> _Prompt_
Whenever a line below mentions the word "across", that line should be copied.

*** Records for the task ***

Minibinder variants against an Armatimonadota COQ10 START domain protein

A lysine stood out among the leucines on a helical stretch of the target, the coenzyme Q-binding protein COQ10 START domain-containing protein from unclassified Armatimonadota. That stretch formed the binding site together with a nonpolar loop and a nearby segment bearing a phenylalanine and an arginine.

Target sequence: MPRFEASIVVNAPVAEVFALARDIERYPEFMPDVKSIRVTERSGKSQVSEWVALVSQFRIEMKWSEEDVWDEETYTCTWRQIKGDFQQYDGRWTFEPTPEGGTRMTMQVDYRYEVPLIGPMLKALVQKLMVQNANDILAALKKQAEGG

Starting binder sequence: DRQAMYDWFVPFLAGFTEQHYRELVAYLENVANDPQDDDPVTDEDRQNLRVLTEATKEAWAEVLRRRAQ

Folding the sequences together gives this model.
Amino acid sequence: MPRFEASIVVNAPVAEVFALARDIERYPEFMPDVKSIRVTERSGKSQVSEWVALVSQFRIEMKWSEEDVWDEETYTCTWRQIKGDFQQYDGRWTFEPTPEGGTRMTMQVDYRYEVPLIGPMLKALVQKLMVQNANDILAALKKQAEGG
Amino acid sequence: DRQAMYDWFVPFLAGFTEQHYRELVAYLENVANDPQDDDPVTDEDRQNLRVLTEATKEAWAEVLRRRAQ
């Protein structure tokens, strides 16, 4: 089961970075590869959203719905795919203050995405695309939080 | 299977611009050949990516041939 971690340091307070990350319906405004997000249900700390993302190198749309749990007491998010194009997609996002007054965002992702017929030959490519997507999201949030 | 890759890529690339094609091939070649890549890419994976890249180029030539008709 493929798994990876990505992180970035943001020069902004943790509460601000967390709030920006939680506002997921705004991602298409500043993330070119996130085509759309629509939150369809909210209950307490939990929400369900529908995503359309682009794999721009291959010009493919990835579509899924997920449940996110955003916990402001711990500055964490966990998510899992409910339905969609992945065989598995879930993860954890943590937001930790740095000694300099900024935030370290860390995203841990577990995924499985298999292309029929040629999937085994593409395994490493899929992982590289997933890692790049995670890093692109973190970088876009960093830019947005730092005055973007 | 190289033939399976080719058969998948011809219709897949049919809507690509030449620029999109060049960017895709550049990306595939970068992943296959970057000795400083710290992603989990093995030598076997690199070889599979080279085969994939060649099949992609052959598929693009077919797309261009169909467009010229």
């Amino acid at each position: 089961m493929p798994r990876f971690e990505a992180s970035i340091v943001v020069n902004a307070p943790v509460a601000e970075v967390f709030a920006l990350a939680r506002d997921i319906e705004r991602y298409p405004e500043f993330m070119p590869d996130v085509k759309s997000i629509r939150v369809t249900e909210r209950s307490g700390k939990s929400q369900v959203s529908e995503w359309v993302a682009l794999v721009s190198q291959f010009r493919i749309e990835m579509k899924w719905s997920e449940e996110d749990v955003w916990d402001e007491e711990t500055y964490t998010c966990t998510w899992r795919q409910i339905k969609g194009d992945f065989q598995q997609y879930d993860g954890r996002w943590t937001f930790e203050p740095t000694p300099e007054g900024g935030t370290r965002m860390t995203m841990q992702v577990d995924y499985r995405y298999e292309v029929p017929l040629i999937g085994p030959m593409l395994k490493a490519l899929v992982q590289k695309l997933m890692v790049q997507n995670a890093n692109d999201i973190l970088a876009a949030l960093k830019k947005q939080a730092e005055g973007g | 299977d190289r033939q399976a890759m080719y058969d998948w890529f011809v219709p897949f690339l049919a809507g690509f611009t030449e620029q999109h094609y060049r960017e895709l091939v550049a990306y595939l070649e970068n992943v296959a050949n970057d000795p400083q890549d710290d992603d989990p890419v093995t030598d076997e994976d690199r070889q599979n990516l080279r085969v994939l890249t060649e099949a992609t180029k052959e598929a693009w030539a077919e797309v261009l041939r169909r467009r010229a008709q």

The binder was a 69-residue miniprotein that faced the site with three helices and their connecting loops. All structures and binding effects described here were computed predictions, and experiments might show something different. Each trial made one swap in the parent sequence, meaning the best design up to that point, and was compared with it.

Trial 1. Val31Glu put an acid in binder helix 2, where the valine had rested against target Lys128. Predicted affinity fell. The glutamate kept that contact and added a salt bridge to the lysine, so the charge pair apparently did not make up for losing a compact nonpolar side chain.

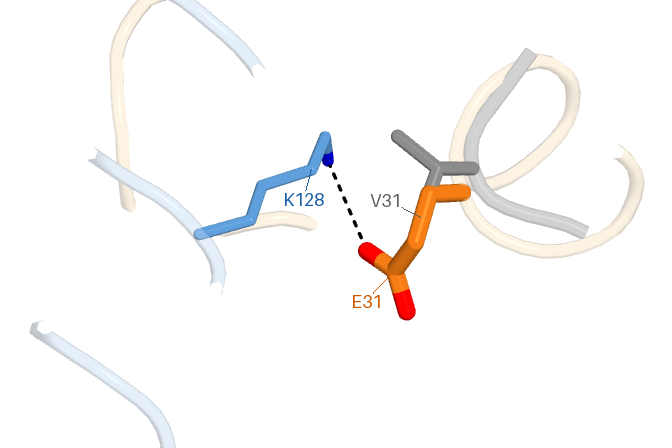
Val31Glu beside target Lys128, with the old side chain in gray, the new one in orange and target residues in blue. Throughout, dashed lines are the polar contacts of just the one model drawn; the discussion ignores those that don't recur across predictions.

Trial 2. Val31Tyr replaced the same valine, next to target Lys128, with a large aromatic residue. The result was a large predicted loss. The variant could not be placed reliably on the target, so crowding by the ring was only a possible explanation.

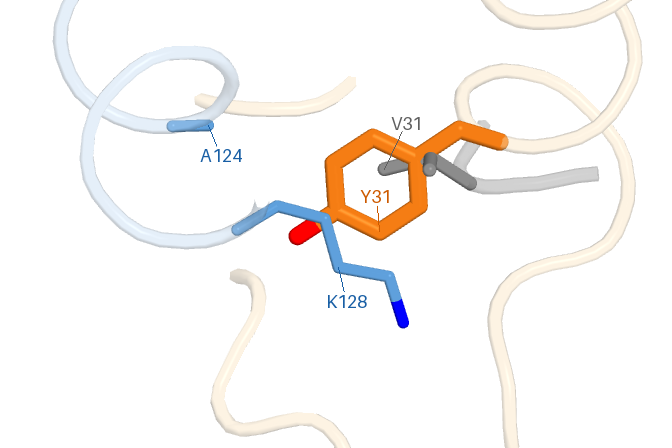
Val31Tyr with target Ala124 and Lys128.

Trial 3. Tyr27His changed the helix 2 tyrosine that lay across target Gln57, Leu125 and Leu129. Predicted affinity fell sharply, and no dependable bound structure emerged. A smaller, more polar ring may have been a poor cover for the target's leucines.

*** End of Records for the task ***

> _Answer to this task_
Val31Glu beside target Lys128, with the old side chain in gray, the new one in orange and target residues in blue. Throughout, dashed lines are the polar contacts of just the one model drawn; the discussion ignores those that don't recur across predictions.
Trial 3. Tyr27His changed the helix 2 tyrosine that lay across target Gln57, Leu125 and Leu129. Predicted affinity fell sharply, and no dependable bound structure emerged. A smaller, more polar ring may have been a poor cover for the target's leucines.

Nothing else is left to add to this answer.